Search the records below for the word "onto" and show every line where it occurs.
****
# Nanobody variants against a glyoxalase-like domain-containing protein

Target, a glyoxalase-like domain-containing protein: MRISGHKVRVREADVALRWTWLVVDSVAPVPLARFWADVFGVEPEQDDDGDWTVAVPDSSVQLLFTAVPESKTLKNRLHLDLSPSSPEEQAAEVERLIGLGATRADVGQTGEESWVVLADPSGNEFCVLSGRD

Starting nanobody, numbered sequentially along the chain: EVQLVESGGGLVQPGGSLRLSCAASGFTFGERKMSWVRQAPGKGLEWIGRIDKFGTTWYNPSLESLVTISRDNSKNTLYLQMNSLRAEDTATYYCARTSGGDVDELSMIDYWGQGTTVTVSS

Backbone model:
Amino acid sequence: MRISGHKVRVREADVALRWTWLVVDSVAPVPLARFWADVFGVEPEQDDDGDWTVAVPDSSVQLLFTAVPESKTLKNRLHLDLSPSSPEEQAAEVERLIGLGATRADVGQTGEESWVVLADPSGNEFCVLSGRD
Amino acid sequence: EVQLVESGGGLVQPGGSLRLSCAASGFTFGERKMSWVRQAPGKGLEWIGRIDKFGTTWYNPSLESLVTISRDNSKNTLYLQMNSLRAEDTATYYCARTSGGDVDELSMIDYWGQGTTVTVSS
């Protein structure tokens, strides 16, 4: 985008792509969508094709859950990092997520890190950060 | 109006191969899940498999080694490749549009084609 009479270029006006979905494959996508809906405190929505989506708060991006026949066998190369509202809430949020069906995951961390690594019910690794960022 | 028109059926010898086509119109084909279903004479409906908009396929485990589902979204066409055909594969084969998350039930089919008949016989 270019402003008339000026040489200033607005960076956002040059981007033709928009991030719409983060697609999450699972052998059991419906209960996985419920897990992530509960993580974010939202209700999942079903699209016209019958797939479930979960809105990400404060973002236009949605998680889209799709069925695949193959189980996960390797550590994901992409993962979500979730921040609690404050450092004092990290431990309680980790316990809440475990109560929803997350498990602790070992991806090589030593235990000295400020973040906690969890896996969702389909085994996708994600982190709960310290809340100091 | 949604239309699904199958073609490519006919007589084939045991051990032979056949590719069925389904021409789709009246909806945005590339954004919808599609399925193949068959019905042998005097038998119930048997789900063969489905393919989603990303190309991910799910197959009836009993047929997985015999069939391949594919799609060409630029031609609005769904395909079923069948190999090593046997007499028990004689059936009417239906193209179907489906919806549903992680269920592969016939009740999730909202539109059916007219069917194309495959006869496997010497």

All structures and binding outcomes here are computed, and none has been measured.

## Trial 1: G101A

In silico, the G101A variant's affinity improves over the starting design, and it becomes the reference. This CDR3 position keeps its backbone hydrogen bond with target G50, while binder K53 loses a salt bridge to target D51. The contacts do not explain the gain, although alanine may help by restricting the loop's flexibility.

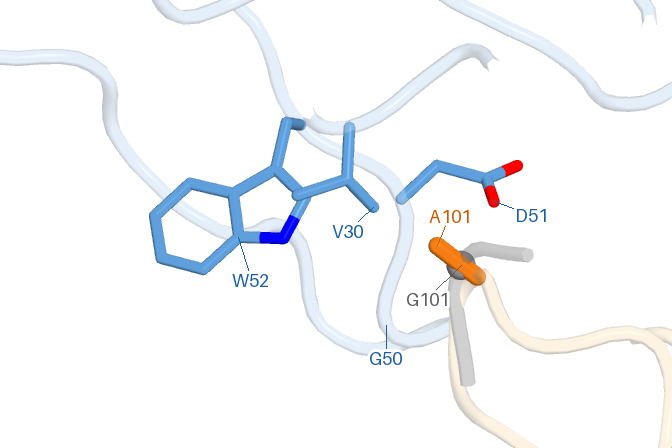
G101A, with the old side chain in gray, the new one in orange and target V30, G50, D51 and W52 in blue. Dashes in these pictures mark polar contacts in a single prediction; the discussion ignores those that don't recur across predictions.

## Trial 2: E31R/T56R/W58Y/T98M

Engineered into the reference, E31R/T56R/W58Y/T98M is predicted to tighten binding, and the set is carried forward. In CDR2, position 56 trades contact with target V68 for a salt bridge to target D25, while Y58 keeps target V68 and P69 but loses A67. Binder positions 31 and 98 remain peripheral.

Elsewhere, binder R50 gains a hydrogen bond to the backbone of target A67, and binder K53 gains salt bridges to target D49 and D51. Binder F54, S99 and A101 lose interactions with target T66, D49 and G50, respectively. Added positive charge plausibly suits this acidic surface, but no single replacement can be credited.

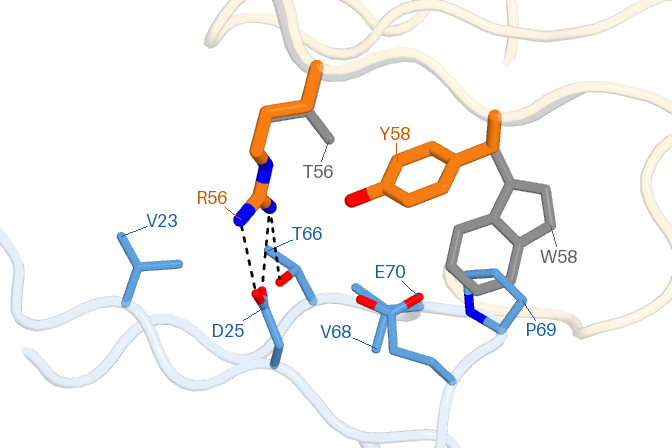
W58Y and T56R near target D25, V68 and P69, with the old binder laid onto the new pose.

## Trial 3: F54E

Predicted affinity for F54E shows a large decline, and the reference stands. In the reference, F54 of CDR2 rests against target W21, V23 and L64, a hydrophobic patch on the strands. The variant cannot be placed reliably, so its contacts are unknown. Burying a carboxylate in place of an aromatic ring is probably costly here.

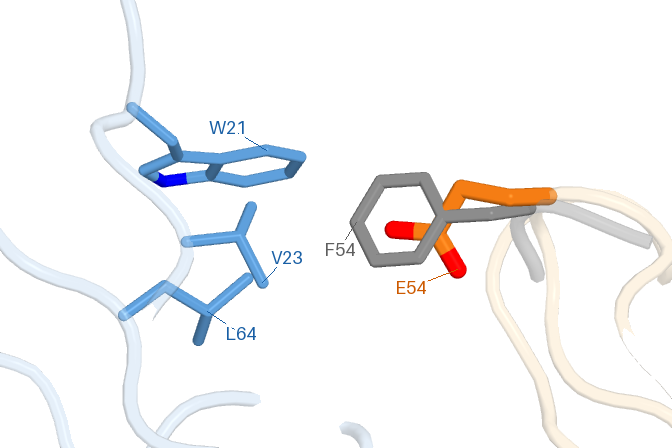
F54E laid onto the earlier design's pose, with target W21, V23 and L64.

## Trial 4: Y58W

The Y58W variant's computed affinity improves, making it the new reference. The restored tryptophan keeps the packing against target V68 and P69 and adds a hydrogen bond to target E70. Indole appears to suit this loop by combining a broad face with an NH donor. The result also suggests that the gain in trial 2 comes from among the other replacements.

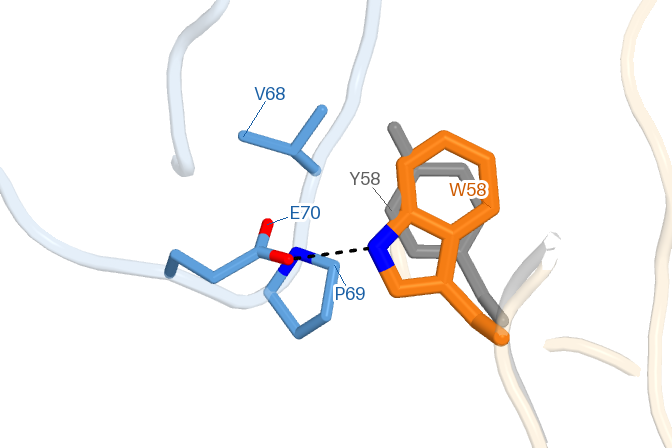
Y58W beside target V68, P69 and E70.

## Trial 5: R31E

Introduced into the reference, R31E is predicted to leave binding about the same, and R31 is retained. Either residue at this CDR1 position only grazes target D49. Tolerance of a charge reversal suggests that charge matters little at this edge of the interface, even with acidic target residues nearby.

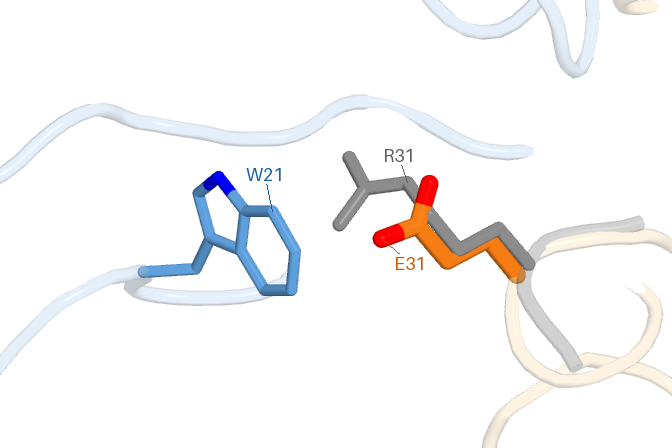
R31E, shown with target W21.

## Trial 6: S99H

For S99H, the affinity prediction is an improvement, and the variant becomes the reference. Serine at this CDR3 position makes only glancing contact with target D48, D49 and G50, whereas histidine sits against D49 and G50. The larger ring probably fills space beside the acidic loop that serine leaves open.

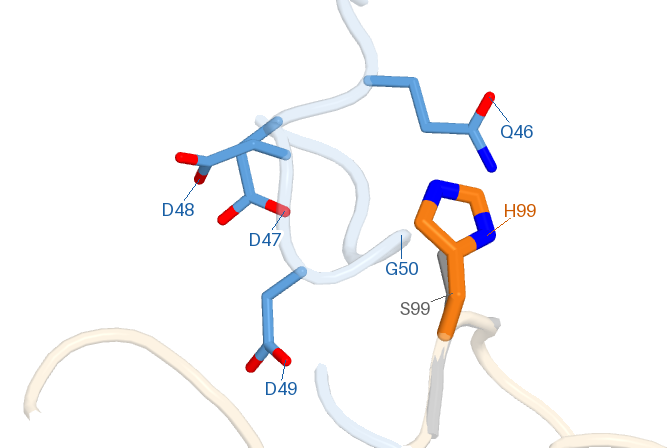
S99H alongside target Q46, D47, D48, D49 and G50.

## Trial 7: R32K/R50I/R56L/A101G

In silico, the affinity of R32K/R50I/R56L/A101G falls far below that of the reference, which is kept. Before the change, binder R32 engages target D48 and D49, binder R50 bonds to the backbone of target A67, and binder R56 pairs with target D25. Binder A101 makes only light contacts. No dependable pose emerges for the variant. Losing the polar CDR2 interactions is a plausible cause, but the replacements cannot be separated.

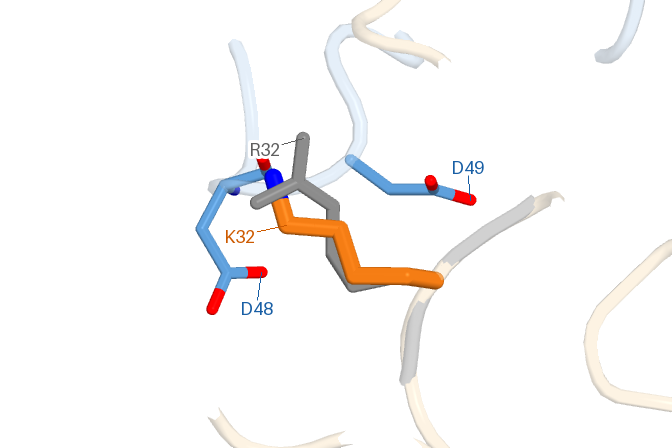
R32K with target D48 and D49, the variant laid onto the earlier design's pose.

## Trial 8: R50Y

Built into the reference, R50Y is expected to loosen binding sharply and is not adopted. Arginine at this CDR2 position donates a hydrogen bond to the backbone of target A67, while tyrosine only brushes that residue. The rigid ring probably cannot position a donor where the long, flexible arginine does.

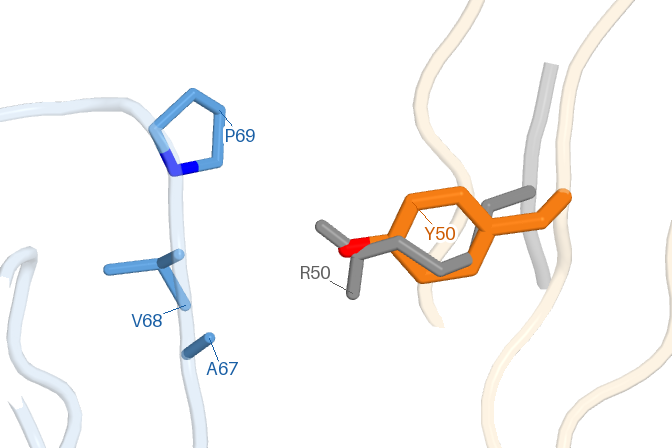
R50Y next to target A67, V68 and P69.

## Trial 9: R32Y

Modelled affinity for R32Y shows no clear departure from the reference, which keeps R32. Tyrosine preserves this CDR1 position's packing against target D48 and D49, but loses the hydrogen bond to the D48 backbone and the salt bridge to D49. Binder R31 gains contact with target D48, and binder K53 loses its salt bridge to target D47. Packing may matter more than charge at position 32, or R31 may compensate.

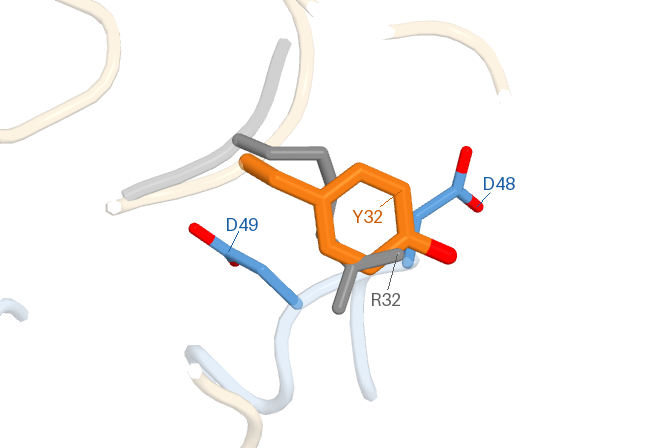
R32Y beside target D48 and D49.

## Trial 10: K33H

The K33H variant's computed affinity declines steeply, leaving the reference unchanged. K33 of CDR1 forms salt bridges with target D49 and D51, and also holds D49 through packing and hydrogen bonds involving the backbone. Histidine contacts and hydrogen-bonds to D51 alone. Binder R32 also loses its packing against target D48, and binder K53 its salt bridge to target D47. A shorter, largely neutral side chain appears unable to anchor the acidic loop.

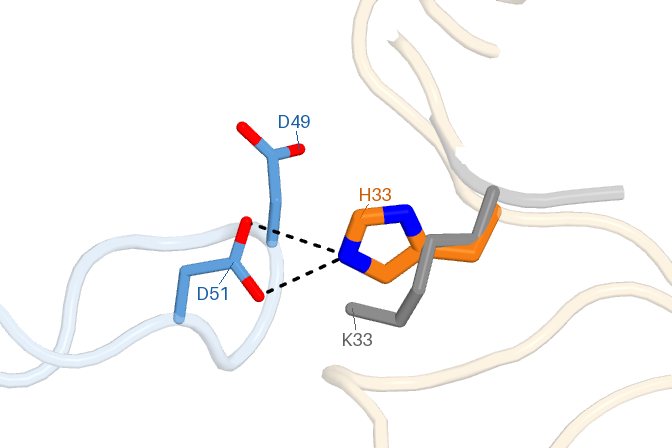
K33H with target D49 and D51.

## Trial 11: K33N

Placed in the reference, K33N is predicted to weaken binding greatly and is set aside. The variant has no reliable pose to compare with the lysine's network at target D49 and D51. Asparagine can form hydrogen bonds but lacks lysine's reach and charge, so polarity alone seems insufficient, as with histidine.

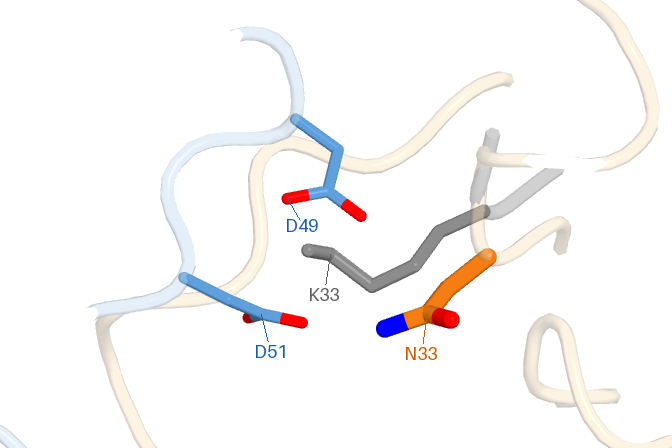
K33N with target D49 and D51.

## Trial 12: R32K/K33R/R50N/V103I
****
**SOLUTION:**
W58Y and T56R near target D25, V68 and P69, with the old binder laid onto the new pose.
F54E laid onto the earlier design's pose, with target W21, V23 and L64.
R32K with target D48 and D49, the variant laid onto the earlier design's pose.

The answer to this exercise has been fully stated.